WHAT YOU ARE ASKED TO DO:
Reproduce every record below word for word and include no pictures.
§ §
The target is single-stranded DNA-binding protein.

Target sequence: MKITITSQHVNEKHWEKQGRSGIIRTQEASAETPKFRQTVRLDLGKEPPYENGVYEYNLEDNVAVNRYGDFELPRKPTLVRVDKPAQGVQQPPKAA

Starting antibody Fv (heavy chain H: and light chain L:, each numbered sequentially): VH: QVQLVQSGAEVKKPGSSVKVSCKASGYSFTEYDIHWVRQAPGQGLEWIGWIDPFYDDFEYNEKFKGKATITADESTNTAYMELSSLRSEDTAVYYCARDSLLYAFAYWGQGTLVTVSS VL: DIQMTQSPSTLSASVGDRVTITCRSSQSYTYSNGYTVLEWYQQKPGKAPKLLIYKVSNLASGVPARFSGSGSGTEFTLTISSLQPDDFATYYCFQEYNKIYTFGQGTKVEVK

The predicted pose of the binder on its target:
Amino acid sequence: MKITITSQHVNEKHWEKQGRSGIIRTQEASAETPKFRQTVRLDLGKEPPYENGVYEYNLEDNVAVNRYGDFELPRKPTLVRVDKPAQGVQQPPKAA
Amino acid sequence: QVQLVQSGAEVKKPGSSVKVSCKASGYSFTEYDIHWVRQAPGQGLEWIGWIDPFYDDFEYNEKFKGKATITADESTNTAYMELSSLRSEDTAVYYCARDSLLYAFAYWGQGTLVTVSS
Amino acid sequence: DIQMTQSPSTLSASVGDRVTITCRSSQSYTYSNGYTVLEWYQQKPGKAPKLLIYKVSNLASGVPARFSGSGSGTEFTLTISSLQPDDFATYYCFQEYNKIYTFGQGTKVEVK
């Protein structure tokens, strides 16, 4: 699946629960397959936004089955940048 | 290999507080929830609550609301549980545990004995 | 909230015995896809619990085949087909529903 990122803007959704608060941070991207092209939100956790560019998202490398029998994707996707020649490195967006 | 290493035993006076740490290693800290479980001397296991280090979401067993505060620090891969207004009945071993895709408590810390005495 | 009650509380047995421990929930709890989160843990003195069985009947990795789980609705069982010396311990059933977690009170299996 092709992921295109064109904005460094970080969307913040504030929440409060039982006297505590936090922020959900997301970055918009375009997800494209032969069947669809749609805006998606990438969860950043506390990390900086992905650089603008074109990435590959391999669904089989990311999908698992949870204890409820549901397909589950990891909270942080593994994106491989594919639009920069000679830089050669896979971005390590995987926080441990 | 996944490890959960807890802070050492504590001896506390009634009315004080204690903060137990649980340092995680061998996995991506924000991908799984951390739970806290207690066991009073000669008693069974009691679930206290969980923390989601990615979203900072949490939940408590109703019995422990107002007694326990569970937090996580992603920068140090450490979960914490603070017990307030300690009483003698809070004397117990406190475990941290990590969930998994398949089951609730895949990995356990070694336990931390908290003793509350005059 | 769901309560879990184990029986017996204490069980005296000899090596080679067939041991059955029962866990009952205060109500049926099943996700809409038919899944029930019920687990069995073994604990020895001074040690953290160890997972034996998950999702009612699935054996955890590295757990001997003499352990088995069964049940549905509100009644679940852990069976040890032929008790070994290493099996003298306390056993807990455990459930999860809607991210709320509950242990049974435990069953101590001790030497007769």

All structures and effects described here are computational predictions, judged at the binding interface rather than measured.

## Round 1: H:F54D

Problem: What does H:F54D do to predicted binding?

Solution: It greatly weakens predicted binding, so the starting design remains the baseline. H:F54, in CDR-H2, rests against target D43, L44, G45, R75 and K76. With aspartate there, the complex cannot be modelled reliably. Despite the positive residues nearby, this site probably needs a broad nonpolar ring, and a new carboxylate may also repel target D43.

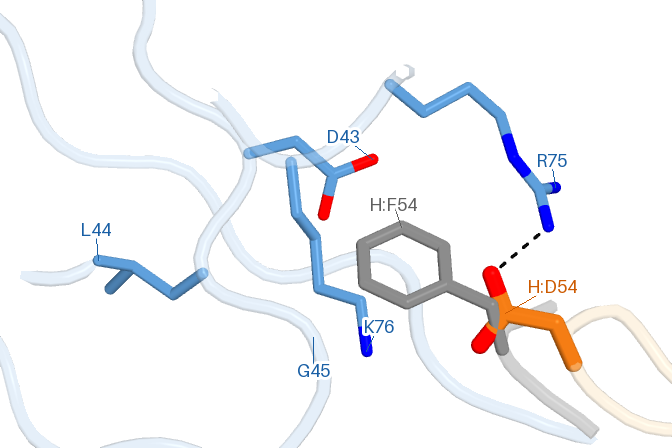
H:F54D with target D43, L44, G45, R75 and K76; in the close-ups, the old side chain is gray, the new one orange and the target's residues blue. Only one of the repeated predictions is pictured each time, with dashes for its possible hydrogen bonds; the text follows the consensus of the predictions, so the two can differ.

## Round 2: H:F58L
§ §
PROBLEM SOLUTION:
The target is single-stranded DNA-binding protein.

Target sequence: MKITITSQHVNEKHWEKQGRSGIIRTQEASAETPKFRQTVRLDLGKEPPYENGVYEYNLEDNVAVNRYGDFELPRKPTLVRVDKPAQGVQQPPKAA

Starting antibody Fv (heavy chain H: and light chain L:, each numbered sequentially): VH: QVQLVQSGAEVKKPGSSVKVSCKASGYSFTEYDIHWVRQAPGQGLEWIGWIDPFYDDFEYNEKFKGKATITADESTNTAYMELSSLRSEDTAVYYCARDSLLYAFAYWGQGTLVTVSS VL: DIQMTQSPSTLSASVGDRVTITCRSSQSYTYSNGYTVLEWYQQKPGKAPKLLIYKVSNLASGVPARFSGSGSGTEFTLTISSLQPDDFATYYCFQEYNKIYTFGQGTKVEVK

The predicted pose of the binder on its target:
Amino acid sequence: MKITITSQHVNEKHWEKQGRSGIIRTQEASAETPKFRQTVRLDLGKEPPYENGVYEYNLEDNVAVNRYGDFELPRKPTLVRVDKPAQGVQQPPKAA
Amino acid sequence: QVQLVQSGAEVKKPGSSVKVSCKASGYSFTEYDIHWVRQAPGQGLEWIGWIDPFYDDFEYNEKFKGKATITADESTNTAYMELSSLRSEDTAVYYCARDSLLYAFAYWGQGTLVTVSS
Amino acid sequence: DIQMTQSPSTLSASVGDRVTITCRSSQSYTYSNGYTVLEWYQQKPGKAPKLLIYKVSNLASGVPARFSGSGSGTEFTLTISSLQPDDFATYYCFQEYNKIYTFGQGTKVEVK
């Protein structure tokens, strides 16, 4: 699946629960397959936004089955940048 | 290999507080929830609550609301549980545990004995 | 909230015995896809619990085949087909529903 990122803007959704608060941070991207092209939100956790560019998202490398029998994707996707020649490195967006 | 290493035993006076740490290693800290479980001397296991280090979401067993505060620090891969207004009945071993895709408590810390005495 | 009650509380047995421990929930709890989160843990003195069985009947990795789980609705069982010396311990059933977690009170299996 092709992921295109064109904005460094970080969307913040504030929440409060039982006297505590936090922020959900997301970055918009375009997800494209032969069947669809749609805006998606990438969860950043506390990390900086992905650089603008074109990435590959391999669904089989990311999908698992949870204890409820549901397909589950990891909270942080593994994106491989594919639009920069000679830089050669896979971005390590995987926080441990 | 996944490890959960807890802070050492504590001896506390009634009315004080204690903060137990649980340092995680061998996995991506924000991908799984951390739970806290207690066991009073000669008693069974009691679930206290969980923390989601990615979203900072949490939940408590109703019995422990107002007694326990569970937090996580992603920068140090450490979960914490603070017990307030300690009483003698809070004397117990406190475990941290990590969930998994398949089951609730895949990995356990070694336990931390908290003793509350005059 | 769901309560879990184990029986017996204490069980005296000899090596080679067939041991059955029962866990009952205060109500049926099943996700809409038919899944029930019920687990069995073994604990020895001074040690953290160890997972034996998950999702009612699935054996955890590295757990001997003499352990088995069964049940549905509100009644679940852990069976040890032929008790070994290493099996003298306390056993807990455990459930999860809607991210709320509950242990049974435990069953101590001790030497007769």

All structures and effects described here are computational predictions, judged at the binding interface rather than measured.

## Round 1: H:F54D

Problem: What does H:F54D do to predicted binding?

Solution: It greatly weakens predicted binding, so the starting design remains the baseline. H:F54, in CDR-H2, rests against target D43, L44, G45, R75 and K76. With aspartate there, the complex cannot be modelled reliably. Despite the positive residues nearby, this site probably needs a broad nonpolar ring, and a new carboxylate may also repel target D43.

H:F54D with target D43, L44, G45, R75 and K76; in the close-ups, the old side chain is gray, the new one orange and the target's residues blue. Only one of the repeated predictions is pictured each time, with dashes for its possible hydrogen bonds; the text follows the consensus of the predictions, so the two can differ.

## Round 2: H:F58L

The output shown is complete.